Alectinib Approved as First-Line Therapy for ALK-Positive Metastatic NSCLC

November 9, 2017

The FDA approved alectinib as first-line therapy for ALK-positive non-small cell lung cancer based on results of the ALEX study, which showed significant improved PFS compared with crizotinib.

Clinicians now have a new first-line therapy that may significantly improve care for patients with anaplastic lymphoma kinase (ALK)-positive metastatic non-small cell lung cancer (NSCLC). On November 6, 2017, the U.S. Food and Drug Administration (FDA) approved the supplemental New Drug Application for alectinib for this patient population as detected by an FDA-approved test.

The approval is based on results from the phase III ALEX study, which showed alectinib significantly improved progression-free survival (PFS) compared with crizotinib as assessed by independent review committee.
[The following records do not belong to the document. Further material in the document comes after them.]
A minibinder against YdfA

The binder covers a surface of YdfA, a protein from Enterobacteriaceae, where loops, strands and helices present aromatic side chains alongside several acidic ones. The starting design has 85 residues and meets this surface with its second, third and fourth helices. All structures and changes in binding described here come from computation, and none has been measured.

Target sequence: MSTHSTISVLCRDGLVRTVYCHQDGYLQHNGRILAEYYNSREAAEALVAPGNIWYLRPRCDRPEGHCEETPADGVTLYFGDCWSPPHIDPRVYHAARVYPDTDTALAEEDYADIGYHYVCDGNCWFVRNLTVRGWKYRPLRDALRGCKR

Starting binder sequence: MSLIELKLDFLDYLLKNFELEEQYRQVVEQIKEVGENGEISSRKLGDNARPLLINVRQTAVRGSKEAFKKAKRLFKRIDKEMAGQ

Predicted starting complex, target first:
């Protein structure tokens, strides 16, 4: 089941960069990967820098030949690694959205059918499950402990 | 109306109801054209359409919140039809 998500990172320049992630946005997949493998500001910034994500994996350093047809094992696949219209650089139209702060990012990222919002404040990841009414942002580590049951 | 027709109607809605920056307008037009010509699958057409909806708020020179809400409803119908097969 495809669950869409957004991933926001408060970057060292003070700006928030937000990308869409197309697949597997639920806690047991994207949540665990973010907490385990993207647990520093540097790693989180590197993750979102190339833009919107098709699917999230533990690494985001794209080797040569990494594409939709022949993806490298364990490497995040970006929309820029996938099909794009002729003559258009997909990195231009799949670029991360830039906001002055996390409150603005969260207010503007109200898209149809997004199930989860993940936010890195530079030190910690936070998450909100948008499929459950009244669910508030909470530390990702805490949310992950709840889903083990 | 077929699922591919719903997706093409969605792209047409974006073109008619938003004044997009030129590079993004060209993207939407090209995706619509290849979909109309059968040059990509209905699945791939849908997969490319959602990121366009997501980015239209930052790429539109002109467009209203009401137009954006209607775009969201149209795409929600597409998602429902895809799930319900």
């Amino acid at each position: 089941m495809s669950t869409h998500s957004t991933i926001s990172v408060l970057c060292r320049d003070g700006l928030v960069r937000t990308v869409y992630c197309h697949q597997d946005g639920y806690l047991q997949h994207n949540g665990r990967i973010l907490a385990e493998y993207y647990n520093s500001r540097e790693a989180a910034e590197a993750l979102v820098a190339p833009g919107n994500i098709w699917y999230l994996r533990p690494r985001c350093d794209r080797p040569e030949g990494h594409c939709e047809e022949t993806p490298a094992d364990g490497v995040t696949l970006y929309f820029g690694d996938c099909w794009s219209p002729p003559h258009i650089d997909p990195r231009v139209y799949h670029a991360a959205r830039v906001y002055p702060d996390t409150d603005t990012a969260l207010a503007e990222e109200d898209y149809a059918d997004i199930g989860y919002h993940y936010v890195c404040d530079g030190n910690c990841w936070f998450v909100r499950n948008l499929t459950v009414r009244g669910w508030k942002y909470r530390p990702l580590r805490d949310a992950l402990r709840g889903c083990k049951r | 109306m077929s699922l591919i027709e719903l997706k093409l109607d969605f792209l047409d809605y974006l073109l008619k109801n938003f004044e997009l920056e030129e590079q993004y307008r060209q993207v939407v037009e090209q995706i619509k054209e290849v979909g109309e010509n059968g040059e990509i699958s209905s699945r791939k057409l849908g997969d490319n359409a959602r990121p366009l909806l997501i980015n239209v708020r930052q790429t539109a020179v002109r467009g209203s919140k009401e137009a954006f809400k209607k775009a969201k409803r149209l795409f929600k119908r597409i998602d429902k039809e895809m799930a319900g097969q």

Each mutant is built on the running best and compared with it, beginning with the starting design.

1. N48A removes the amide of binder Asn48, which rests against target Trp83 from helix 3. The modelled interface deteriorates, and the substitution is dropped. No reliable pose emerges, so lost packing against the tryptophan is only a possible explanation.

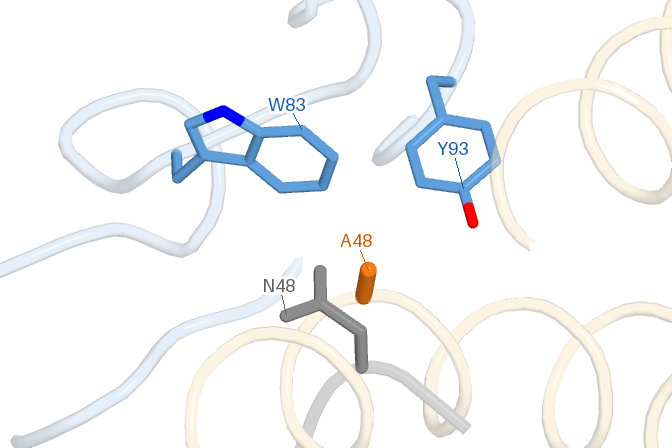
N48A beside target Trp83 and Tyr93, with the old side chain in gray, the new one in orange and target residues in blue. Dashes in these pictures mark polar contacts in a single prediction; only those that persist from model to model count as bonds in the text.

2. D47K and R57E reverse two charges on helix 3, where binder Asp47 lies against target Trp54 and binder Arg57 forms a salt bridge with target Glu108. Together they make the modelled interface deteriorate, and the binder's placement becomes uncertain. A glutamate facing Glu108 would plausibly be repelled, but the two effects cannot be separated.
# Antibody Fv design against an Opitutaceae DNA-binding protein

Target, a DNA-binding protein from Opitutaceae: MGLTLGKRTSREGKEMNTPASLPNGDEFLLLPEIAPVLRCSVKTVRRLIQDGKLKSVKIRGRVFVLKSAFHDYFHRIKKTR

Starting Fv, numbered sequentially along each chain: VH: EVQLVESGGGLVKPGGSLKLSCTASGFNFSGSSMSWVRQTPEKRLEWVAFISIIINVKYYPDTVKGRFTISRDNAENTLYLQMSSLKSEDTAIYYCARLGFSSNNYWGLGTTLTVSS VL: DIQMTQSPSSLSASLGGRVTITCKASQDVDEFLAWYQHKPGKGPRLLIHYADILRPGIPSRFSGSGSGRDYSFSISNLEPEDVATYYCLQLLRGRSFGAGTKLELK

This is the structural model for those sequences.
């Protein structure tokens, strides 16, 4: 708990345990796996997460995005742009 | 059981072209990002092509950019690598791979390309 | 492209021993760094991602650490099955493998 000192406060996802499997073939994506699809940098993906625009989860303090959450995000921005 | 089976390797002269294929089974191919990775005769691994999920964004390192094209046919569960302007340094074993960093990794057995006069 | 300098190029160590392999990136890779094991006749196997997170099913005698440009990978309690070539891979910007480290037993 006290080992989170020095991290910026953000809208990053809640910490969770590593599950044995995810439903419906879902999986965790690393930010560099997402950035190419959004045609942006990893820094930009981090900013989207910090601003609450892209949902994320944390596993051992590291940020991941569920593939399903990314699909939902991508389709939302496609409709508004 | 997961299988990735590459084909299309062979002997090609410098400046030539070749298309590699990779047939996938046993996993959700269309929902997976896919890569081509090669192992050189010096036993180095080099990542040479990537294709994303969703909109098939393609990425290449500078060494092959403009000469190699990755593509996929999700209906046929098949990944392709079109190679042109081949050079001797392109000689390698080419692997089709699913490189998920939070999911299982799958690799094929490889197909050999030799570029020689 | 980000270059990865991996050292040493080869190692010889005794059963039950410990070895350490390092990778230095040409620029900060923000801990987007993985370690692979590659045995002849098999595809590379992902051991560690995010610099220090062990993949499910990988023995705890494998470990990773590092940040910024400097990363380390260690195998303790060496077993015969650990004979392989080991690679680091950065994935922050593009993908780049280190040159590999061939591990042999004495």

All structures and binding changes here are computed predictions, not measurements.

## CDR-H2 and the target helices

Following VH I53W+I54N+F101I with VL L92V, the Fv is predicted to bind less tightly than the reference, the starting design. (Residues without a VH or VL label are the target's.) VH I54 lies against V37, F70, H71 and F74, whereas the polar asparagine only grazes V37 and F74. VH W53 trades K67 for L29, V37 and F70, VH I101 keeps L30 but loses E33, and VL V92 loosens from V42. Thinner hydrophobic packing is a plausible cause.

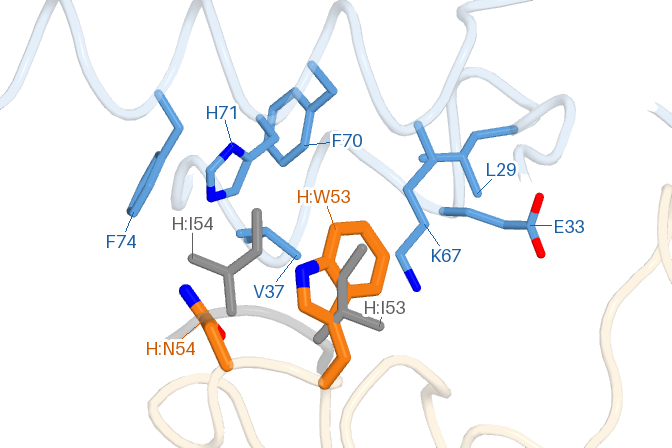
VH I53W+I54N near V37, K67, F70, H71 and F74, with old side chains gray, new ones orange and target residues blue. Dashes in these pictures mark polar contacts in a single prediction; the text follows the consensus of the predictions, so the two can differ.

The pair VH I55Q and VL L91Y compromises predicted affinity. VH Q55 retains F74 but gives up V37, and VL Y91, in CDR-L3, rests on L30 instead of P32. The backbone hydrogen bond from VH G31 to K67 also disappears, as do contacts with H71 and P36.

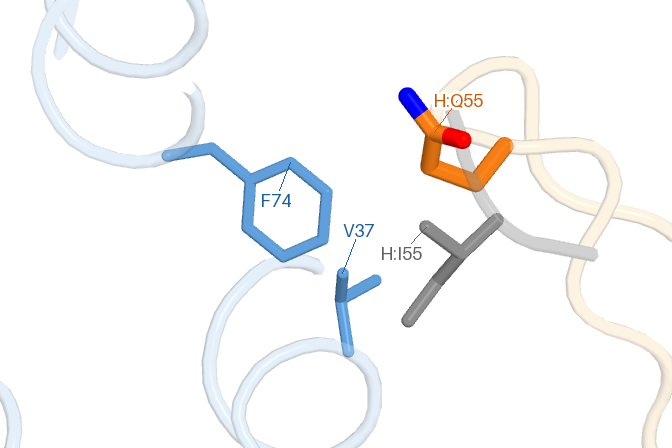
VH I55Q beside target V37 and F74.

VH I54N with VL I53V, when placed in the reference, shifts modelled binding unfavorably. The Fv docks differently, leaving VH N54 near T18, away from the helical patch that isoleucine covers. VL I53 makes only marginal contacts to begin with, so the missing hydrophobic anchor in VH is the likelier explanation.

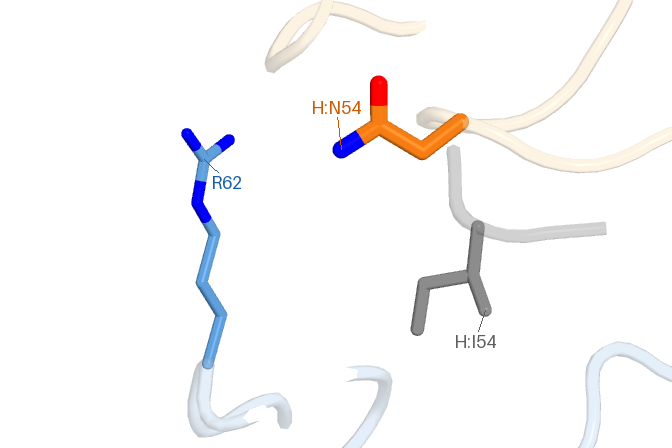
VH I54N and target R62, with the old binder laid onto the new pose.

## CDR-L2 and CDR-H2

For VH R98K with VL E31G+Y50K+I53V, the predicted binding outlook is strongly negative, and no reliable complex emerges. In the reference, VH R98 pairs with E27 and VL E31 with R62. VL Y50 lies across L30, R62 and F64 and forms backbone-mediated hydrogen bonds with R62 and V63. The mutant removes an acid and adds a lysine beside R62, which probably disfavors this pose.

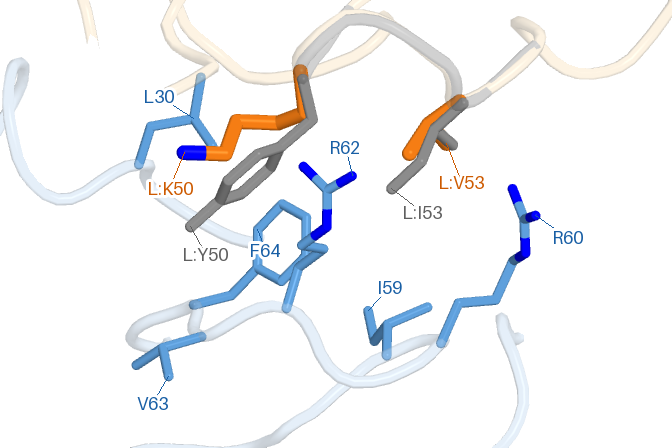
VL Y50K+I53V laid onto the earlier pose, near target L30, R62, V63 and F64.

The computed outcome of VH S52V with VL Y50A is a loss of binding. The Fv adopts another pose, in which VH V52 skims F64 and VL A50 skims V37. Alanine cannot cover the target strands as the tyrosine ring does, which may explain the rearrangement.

In this study, the median PFS was 25.7 months for patients who received alectinib compared with 10.4 months for patients who received crizotinib.

The study also showed that alectinib had a significant 84% risk reduction of metastasis to the brain or central nervous system (CNS) compared with crizotinib (hazard ratio, 0.16; 95% CI, 0.10-0.28; P < .0001). This was based on a time to CNS progression analysis in which there was a lower risk of progression in the CNS as the first site of disease progression for patients who received alectinib (12%) compared with crizotinib (45%).

Clinical trial investigator D. Ross Camidge, MD, PhD, from the University of Colorado Cancer Center, said this trial shows how the brain has become an indisputable battleground for defining the best drug in this patient population. “These data will significantly influence how we do clinical research, ensuring, as in the ALEX trial, that CNS endpoints are given much more prominence in the future in malignancies with a very high rate of CNS metastases like lung cancer,” Dr. Camidge told OncoTherapy Network.

Lung cancer expert Sally York, MD, PhD, assistant professor of medicine at Vanderbilt-Ingram Cancer Center in Nashville, Tennessee, said this approval is a significant advance. However, she noted that much more work is needed to improve outcomes for patients with ALK-positive metastatic NSCLC.

"Approval of alectinib as first-line therapy is an important step in our ongoing effort to improve outcomes for our lung cancer patients. Alectinib was found to be superior to crizotinib, and importantly, demonstrated the ability to delay or prevent brain metastases, which can be a devastating complication of lung cancer. We need ongoing trials to help us determine the best sequence of therapies, but this is significant progress in the right direction," Dr. York told OncoTherapy Network.

Alectinib received Breakthrough Therapy Designation from the FDA in September 2016 for the treatment of adults with advanced ALK-positive NSCLC who have not received prior treatment with an ALK inhibitor. The FDA also converted alectinib’s initial accelerated approval in December 2015 for treating ALK-positive, metastatic NSCLC who have progressed on or are intolerant to crizotinib (second-line) to a full approval.

The ALEX study is an open-label, randomized, active-controlled, multicenter, phase III study. This trial is evaluating the efficacy and safety of alectinib versus crizotinib in patients with ALK-positive NSCLC who had not received prior systemic therapy for metastatic disease and whose tumors were characterized as ALK-positive by the VENTANA ALK (D5F3) CDx Assay, an immunohistochemistry test.

The multicenter study was conducted in 303 patients (152 received alectinib; 151 received crizotinib) across 161 sites in 31 countries. Overall survival data are currently considered immature with only about a quarter of events being reported.

In this trial, grade ≥ 3 adverse reactions were reported for 41% of patients treated with alectinib. The most common were increased creatinine, hyperbilirubinemia, hyponatremia, aspartate transaminase, alanine transaminase and anemia.